== DATA FOR ANALYSIS
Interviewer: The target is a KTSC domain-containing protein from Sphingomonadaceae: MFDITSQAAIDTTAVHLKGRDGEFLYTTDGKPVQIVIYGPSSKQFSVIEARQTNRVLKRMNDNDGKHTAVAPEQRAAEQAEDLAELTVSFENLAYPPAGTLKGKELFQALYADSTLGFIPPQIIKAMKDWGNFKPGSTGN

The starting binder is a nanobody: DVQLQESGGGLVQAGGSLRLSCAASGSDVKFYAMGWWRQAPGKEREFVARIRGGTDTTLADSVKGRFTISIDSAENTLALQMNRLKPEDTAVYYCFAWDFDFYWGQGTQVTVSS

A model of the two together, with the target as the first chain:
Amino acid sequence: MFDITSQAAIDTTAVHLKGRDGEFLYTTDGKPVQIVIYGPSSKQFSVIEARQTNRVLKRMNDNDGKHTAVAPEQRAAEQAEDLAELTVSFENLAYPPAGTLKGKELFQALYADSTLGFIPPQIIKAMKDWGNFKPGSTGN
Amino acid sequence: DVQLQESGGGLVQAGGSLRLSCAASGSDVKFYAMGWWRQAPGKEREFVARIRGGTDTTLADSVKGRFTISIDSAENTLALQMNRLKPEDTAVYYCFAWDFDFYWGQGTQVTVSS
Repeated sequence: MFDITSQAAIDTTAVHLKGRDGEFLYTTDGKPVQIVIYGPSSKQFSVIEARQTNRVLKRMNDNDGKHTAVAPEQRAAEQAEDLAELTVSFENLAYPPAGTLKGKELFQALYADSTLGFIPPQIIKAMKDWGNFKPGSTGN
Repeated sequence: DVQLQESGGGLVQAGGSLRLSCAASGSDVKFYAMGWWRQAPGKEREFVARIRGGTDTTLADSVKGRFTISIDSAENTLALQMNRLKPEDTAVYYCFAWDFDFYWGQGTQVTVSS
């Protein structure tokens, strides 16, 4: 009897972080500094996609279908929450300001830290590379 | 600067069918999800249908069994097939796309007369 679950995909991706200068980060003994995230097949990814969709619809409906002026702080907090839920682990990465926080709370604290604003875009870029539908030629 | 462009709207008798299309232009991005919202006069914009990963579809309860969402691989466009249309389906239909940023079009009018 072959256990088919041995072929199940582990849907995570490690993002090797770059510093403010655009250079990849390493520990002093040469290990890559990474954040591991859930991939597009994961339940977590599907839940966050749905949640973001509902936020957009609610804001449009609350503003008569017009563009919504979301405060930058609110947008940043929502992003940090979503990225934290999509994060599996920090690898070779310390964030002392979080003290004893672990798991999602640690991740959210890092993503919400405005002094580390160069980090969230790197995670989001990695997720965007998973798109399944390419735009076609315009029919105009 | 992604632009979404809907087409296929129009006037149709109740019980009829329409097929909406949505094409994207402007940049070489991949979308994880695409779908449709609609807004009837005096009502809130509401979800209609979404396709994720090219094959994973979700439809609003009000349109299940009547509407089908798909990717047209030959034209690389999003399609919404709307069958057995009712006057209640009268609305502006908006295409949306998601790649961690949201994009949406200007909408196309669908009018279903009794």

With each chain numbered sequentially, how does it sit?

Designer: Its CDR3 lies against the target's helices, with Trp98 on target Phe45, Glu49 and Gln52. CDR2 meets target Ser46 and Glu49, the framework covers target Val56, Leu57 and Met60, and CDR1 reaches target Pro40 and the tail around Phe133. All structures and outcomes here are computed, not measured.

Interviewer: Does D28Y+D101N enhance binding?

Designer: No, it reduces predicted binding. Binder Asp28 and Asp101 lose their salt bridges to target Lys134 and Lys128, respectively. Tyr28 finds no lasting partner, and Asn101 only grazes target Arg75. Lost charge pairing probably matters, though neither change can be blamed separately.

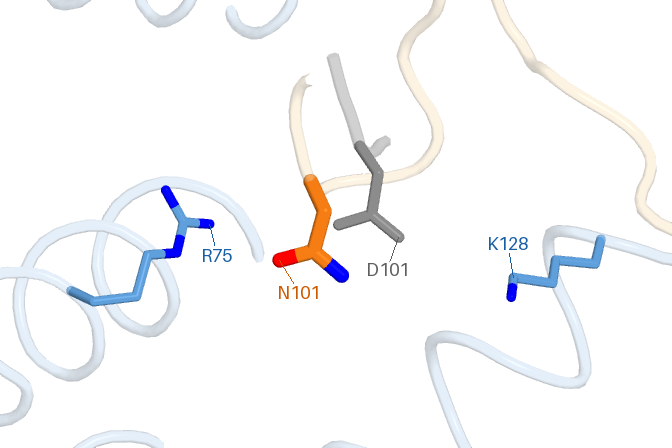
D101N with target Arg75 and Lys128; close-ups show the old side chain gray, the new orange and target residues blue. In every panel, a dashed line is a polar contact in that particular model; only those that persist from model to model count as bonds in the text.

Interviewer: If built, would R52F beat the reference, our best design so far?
====
### WHAT IS NEEDED:
All the records need to be retyped word for word, except for the pictures.

### WRITTEN ANSWER:
Interviewer: The target is a KTSC domain-containing protein from Sphingomonadaceae: MFDITSQAAIDTTAVHLKGRDGEFLYTTDGKPVQIVIYGPSSKQFSVIEARQTNRVLKRMNDNDGKHTAVAPEQRAAEQAEDLAELTVSFENLAYPPAGTLKGKELFQALYADSTLGFIPPQIIKAMKDWGNFKPGSTGN

The starting binder is a nanobody: DVQLQESGGGLVQAGGSLRLSCAASGSDVKFYAMGWWRQAPGKEREFVARIRGGTDTTLADSVKGRFTISIDSAENTLALQMNRLKPEDTAVYYCFAWDFDFYWGQGTQVTVSS

A model of the two together, with the target as the first chain:
Amino acid sequence: MFDITSQAAIDTTAVHLKGRDGEFLYTTDGKPVQIVIYGPSSKQFSVIEARQTNRVLKRMNDNDGKHTAVAPEQRAAEQAEDLAELTVSFENLAYPPAGTLKGKELFQALYADSTLGFIPPQIIKAMKDWGNFKPGSTGN
Amino acid sequence: DVQLQESGGGLVQAGGSLRLSCAASGSDVKFYAMGWWRQAPGKEREFVARIRGGTDTTLADSVKGRFTISIDSAENTLALQMNRLKPEDTAVYYCFAWDFDFYWGQGTQVTVSS
Repeated sequence: MFDITSQAAIDTTAVHLKGRDGEFLYTTDGKPVQIVIYGPSSKQFSVIEARQTNRVLKRMNDNDGKHTAVAPEQRAAEQAEDLAELTVSFENLAYPPAGTLKGKELFQALYADSTLGFIPPQIIKAMKDWGNFKPGSTGN
Repeated sequence: DVQLQESGGGLVQAGGSLRLSCAASGSDVKFYAMGWWRQAPGKEREFVARIRGGTDTTLADSVKGRFTISIDSAENTLALQMNRLKPEDTAVYYCFAWDFDFYWGQGTQVTVSS
């Protein structure tokens, strides 16, 4: 009897972080500094996609279908929450300001830290590379 | 600067069918999800249908069994097939796309007369 679950995909991706200068980060003994995230097949990814969709619809409906002026702080907090839920682990990465926080709370604290604003875009870029539908030629 | 462009709207008798299309232009991005919202006069914009990963579809309860969402691989466009249309389906239909940023079009009018 072959256990088919041995072929199940582990849907995570490690993002090797770059510093403010655009250079990849390493520990002093040469290990890559990474954040591991859930991939597009994961339940977590599907839940966050749905949640973001509902936020957009609610804001449009609350503003008569017009563009919504979301405060930058609110947008940043929502992003940090979503990225934290999509994060599996920090690898070779310390964030002392979080003290004893672990798991999602640690991740959210890092993503919400405005002094580390160069980090969230790197995670989001990695997720965007998973798109399944390419735009076609315009029919105009 | 992604632009979404809907087409296929129009006037149709109740019980009829329409097929909406949505094409994207402007940049070489991949979308994880695409779908449709609609807004009837005096009502809130509401979800209609979404396709994720090219094959994973979700439809609003009000349109299940009547509407089908798909990717047209030959034209690389999003399609919404709307069958057995009712006057209640009268609305502006908006295409949306998601790649961690949201994009949406200007909408196309669908009018279903009794």

With each chain numbered sequentially, how does it sit?

Designer: Its CDR3 lies against the target's helices, with Trp98 on target Phe45, Glu49 and Gln52. CDR2 meets target Ser46 and Glu49, the framework covers target Val56, Leu57 and Met60, and CDR1 reaches target Pro40 and the tail around Phe133. All structures and outcomes here are computed, not measured.

Interviewer: Does D28Y+D101N enhance binding?

Designer: No, it reduces predicted binding. Binder Asp28 and Asp101 lose their salt bridges to target Lys134 and Lys128, respectively. Tyr28 finds no lasting partner, and Asn101 only grazes target Arg75. Lost charge pairing probably matters, though neither change can be blamed separately.

D101N with target Arg75 and Lys128; close-ups show the old side chain gray, the new orange and target residues blue. In every panel, a dashed line is a polar contact in that particular model; only those that persist from model to model count as bonds in the text.

Interviewer: If built, would R52F beat the reference, our best design so far?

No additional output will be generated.